Inhalt: Der junge Polizist Ari lässt sich – sehr zum Leidwesen seiner Freundin – von Reykjavík nach Siglufjörður versetzen. In der abgeschiedenen Kleinstadt erwartet ihn eine verschworene Gemeinschaft, die Auswärtigen gegenüber distanziert ist. Zudem brüstet sich Aris Vorgesetzter damit, dass es in Siglufjörður keine Verbrechen gebe. Einsamkeit und mangelnde polizeiliche Aufgaben belasten Ari sehr. Doch dann überschlagen sich die Ereignisse: Ein landesweit bekannter Schriftsteller wird nach einer Theaterprobe tot aufgefunden; kurze Zeit später entdeckt ein kleiner Junge eine bewusstlose Frau – und Ari ist der Einzige, der beides nicht als Unfall abtut.

Persönliche Meinung: „Schneeblind“ ist ein Thriller von Ragnar Jónasson. Erzählt wird der Thriller aus mehreren unterschiedlichen (personalen) Erzählperspektiven, wobei diejenige Aris die Hauptperspektive ist. Ari ist insgesamt eine interessante Ermittlerfigur: Seine Eltern sind früh verstorben. Eigentlich studiert er Theologie, hat dies aber auf Eis gelegt und eine Polizistenlaufbahn eingeschlagen. Außerdem liest er häufig und macht sich viele Gedanken über sein Handeln. Neben Ari werden die Perspektiven einiger Bewohner Siglufjörðurs eingenommen, sodass man einen anschaulichen Einblick in die innere Struktur des Ortes erhält. Gleichzeitig sorgt die Perspektivierung für Spannung: Jede Figur hat eine andere Beziehung zu dem toten Schriftsteller und macht sich eigene Gedanken zum „Unfall“, wobei man aber nicht weiß, wem man tatsächlich glauben kann. Zusätzliche Spannung entsteht durch einen undatierten Handlungsstrang: Während die Handlung hauptsächlich im Januar 2009 spielt, kann der undatierte Handlungsstrang bis zuletzt nicht genau eingeordnet werden, sodass man sich permanent fragt, wie er in das Gefüge der Handlung passt.
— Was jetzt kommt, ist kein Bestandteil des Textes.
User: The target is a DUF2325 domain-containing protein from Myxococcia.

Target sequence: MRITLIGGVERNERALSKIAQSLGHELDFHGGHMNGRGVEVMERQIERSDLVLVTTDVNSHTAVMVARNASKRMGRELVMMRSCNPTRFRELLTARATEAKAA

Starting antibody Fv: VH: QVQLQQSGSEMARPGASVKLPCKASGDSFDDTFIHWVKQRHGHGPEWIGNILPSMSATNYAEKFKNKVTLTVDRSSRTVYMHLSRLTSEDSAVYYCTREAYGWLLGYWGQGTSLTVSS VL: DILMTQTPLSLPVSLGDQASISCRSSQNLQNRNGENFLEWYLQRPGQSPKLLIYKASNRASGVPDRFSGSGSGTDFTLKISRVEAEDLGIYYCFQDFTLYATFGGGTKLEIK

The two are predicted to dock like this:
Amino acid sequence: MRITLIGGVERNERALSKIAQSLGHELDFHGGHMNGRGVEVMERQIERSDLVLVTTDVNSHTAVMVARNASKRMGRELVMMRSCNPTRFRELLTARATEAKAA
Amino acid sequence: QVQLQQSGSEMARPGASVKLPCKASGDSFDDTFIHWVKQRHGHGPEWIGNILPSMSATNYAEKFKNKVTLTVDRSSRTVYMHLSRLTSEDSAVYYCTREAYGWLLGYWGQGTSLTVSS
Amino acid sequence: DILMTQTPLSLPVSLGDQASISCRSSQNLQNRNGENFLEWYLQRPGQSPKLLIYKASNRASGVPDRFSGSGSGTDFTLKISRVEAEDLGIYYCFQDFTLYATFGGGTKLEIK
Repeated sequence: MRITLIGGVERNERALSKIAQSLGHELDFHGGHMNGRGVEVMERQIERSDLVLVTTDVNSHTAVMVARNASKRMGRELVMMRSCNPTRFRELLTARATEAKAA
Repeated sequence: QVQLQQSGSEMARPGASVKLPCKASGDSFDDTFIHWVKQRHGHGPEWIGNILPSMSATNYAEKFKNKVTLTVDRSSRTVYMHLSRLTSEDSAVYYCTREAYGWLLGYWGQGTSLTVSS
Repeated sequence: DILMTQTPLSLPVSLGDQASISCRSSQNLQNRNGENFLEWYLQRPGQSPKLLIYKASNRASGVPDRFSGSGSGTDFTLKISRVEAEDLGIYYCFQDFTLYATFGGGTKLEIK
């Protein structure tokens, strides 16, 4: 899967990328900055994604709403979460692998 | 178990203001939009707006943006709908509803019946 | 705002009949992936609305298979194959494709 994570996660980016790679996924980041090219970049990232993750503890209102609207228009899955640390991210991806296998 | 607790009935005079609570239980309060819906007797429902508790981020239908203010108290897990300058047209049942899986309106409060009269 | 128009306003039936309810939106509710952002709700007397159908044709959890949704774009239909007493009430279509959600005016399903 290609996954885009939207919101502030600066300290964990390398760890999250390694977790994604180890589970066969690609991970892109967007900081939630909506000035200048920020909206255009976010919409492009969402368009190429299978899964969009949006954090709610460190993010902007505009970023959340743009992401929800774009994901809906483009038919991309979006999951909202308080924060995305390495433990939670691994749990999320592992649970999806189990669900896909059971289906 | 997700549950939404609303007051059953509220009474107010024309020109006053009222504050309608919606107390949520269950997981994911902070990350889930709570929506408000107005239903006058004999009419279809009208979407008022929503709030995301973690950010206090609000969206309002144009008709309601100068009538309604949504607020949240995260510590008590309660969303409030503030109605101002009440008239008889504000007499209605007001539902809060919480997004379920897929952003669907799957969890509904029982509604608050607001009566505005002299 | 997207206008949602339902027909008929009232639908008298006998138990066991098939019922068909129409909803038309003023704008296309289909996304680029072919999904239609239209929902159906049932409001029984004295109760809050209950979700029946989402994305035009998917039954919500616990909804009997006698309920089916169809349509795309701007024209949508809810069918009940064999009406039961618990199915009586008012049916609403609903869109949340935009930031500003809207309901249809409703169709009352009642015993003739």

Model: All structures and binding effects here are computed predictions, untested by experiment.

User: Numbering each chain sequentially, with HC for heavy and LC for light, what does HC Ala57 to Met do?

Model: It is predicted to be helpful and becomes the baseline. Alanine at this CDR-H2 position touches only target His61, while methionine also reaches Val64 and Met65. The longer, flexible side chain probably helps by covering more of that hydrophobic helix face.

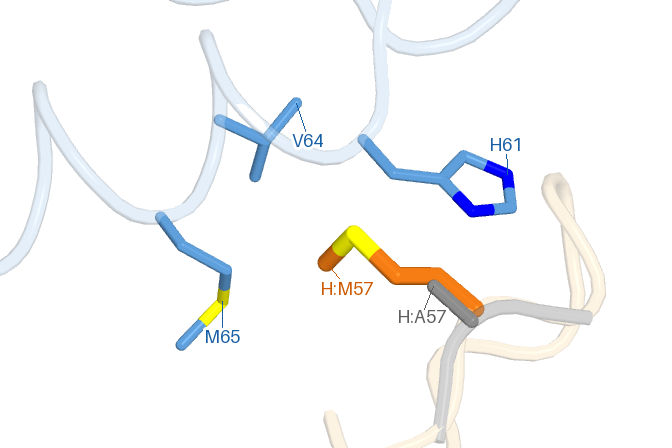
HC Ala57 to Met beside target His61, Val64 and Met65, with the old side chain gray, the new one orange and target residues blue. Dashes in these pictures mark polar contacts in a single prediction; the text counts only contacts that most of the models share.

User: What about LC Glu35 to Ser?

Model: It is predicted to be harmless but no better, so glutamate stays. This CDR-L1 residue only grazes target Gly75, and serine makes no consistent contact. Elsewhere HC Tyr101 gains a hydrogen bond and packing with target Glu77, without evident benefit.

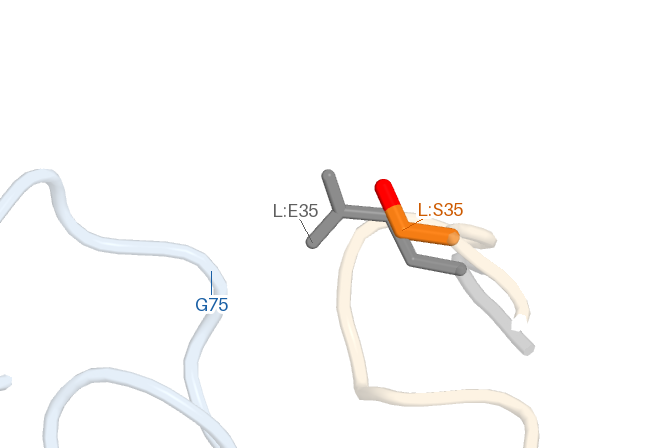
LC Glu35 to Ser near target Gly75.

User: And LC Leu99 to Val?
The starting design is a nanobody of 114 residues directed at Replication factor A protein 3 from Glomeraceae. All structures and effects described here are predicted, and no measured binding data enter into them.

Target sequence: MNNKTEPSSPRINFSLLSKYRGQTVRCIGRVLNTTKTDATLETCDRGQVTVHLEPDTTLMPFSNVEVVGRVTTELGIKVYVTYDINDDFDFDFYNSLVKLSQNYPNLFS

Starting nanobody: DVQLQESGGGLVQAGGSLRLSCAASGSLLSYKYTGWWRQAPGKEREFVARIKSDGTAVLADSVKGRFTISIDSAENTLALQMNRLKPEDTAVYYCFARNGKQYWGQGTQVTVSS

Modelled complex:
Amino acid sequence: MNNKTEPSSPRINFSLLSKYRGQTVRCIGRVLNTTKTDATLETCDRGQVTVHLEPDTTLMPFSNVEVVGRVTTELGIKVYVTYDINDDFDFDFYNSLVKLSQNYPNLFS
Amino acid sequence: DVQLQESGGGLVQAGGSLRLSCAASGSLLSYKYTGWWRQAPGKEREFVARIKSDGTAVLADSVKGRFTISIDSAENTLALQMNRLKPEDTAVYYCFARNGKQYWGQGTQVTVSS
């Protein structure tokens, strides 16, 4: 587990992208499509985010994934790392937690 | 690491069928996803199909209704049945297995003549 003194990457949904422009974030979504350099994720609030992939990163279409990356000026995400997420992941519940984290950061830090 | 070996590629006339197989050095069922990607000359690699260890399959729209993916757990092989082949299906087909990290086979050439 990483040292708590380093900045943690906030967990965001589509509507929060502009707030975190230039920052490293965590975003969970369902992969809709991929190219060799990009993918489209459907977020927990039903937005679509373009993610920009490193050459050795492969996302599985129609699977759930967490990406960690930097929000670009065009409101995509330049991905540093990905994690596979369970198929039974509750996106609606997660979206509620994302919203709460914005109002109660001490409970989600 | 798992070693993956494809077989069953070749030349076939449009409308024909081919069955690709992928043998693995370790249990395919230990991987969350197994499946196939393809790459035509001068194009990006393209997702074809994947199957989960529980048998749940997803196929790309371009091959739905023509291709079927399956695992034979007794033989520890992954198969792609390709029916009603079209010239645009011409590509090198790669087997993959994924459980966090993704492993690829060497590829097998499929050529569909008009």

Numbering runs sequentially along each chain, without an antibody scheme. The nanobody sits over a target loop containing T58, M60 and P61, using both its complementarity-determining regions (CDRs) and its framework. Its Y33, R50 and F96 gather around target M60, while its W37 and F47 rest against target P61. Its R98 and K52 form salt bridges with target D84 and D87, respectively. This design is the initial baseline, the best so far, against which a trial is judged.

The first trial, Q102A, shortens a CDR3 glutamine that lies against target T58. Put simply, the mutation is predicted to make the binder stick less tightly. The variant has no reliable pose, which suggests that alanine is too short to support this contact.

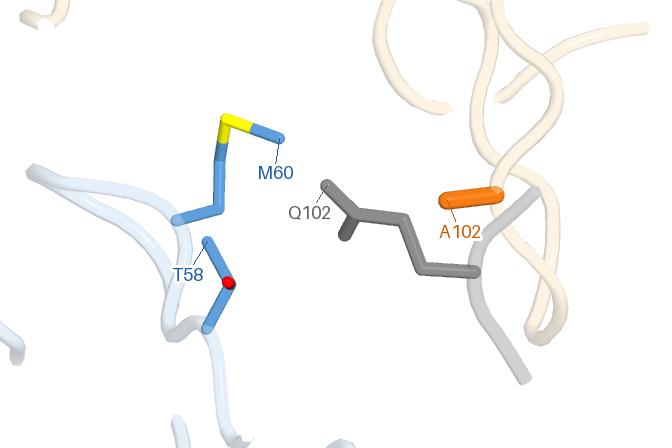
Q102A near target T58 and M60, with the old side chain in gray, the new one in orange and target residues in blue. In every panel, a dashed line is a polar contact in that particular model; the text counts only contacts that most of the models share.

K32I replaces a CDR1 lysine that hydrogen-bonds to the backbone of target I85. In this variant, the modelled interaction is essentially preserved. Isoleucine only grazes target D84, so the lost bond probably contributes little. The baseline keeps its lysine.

Der Beginn des Thrillers ist eher ruhig: Es wird sich Zeit gelassen, die Figuren und den Handlungsort vorzustellen. Je weiter der Thriller voranschreitet, desto fesselnder wird er. Auch die beklemmende Atmosphäre des Handlungsortes nimmt stetig zu. Die Handlung setzt zwei Schwerpunkte: die Ermittlungen Aris und sein Privatleben (durch seinen Umzug nach Siglufjörður kriselt die Beziehung zwischen ihm und seiner Freundin). Beide Schwerpunkte halten sich schön die Waage. Die Auflösung des Thrillers ist sowohl überraschend als auch stimmig. Dabei hat mir – wie schon bei der Hulda/Helgi-Serie – besonders gefallen, dass das Verbrechen nicht von einem kriminellen Mastermind begangen worden ist: Jónasson versteht sich sehr gut darauf, die alltägliche Seite der Kriminalität literarisch zu verarbeiten. Der Schreibstil lässt sich flüssig lesen. Er ist pointiert und deutlich und passt dadurch perfekt zu der kargen Landschaft, in der der Thriller spielt. Insgesamt ist „Schneeblind“ ein düsterer, prägnant geschriebener Thriller, der durch ein beklemmendes Setting und eine sympathische Ermittlerfigur besticht.